[Opening SOURCE RECORDS section]
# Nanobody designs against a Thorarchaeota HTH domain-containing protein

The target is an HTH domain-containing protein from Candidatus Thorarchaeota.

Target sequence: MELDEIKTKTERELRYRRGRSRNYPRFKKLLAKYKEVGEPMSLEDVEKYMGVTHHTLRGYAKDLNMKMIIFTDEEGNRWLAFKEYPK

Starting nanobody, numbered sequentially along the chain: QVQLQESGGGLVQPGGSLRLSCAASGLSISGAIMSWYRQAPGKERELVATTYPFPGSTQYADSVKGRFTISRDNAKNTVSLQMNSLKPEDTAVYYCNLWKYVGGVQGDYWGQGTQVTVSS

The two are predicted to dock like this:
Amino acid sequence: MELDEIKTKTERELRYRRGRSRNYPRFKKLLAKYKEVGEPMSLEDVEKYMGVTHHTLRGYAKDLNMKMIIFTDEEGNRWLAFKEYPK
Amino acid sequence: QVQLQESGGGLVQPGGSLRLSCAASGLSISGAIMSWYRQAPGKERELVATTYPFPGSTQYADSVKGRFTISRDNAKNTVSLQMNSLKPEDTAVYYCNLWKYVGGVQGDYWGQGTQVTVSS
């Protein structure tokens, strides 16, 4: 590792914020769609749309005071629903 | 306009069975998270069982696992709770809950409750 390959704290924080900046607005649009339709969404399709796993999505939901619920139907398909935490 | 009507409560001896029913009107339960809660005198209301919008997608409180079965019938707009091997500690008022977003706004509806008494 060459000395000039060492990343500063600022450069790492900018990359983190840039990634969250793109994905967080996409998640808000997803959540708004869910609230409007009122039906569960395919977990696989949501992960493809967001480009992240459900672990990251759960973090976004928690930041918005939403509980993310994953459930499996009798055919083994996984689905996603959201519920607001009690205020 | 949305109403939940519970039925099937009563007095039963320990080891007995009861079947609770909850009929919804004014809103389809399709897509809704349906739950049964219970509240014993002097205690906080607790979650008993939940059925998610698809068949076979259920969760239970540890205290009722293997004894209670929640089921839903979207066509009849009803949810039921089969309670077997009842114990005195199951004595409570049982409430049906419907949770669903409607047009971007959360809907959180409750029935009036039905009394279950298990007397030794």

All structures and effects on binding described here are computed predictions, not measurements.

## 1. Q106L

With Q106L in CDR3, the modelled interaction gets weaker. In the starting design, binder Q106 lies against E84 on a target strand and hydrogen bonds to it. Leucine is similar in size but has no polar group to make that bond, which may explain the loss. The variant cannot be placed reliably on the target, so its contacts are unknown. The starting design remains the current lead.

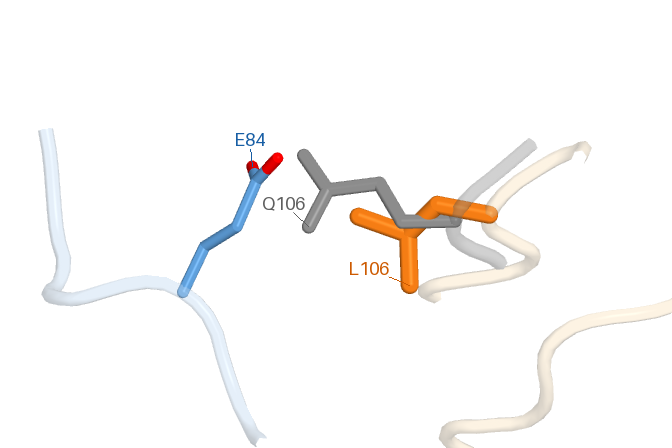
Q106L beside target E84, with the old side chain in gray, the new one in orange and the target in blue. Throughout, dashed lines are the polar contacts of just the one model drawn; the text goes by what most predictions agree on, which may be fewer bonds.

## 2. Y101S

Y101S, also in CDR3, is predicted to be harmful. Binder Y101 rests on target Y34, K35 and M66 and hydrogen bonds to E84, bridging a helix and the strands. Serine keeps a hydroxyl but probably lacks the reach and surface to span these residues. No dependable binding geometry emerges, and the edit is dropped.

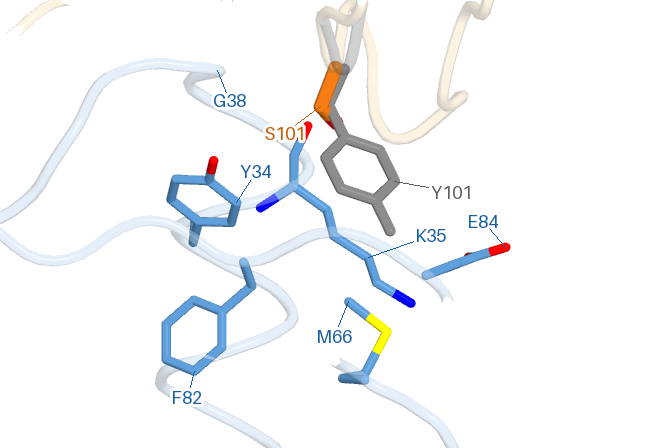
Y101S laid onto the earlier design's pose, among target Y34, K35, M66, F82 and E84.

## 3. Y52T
[Closing SOURCE RECORDS section]
▶ _EXERCISE INSTRUCTIONS_:
Every line above that has the string "polar" needs to be copied.

▶ _THE ANSWER_:
With Q106L in CDR3, the modelled interaction gets weaker. In the starting design, binder Q106 lies against E84 on a target strand and hydrogen bonds to it. Leucine is similar in size but has no polar group to make that bond, which may explain the loss. The variant cannot be placed reliably on the target, so its contacts are unknown. The starting design remains the current lead.
Q106L beside target E84, with the old side chain in gray, the new one in orange and the target in blue. Throughout, dashed lines are the polar contacts of just the one model drawn; the text goes by what most predictions agree on, which may be fewer bonds.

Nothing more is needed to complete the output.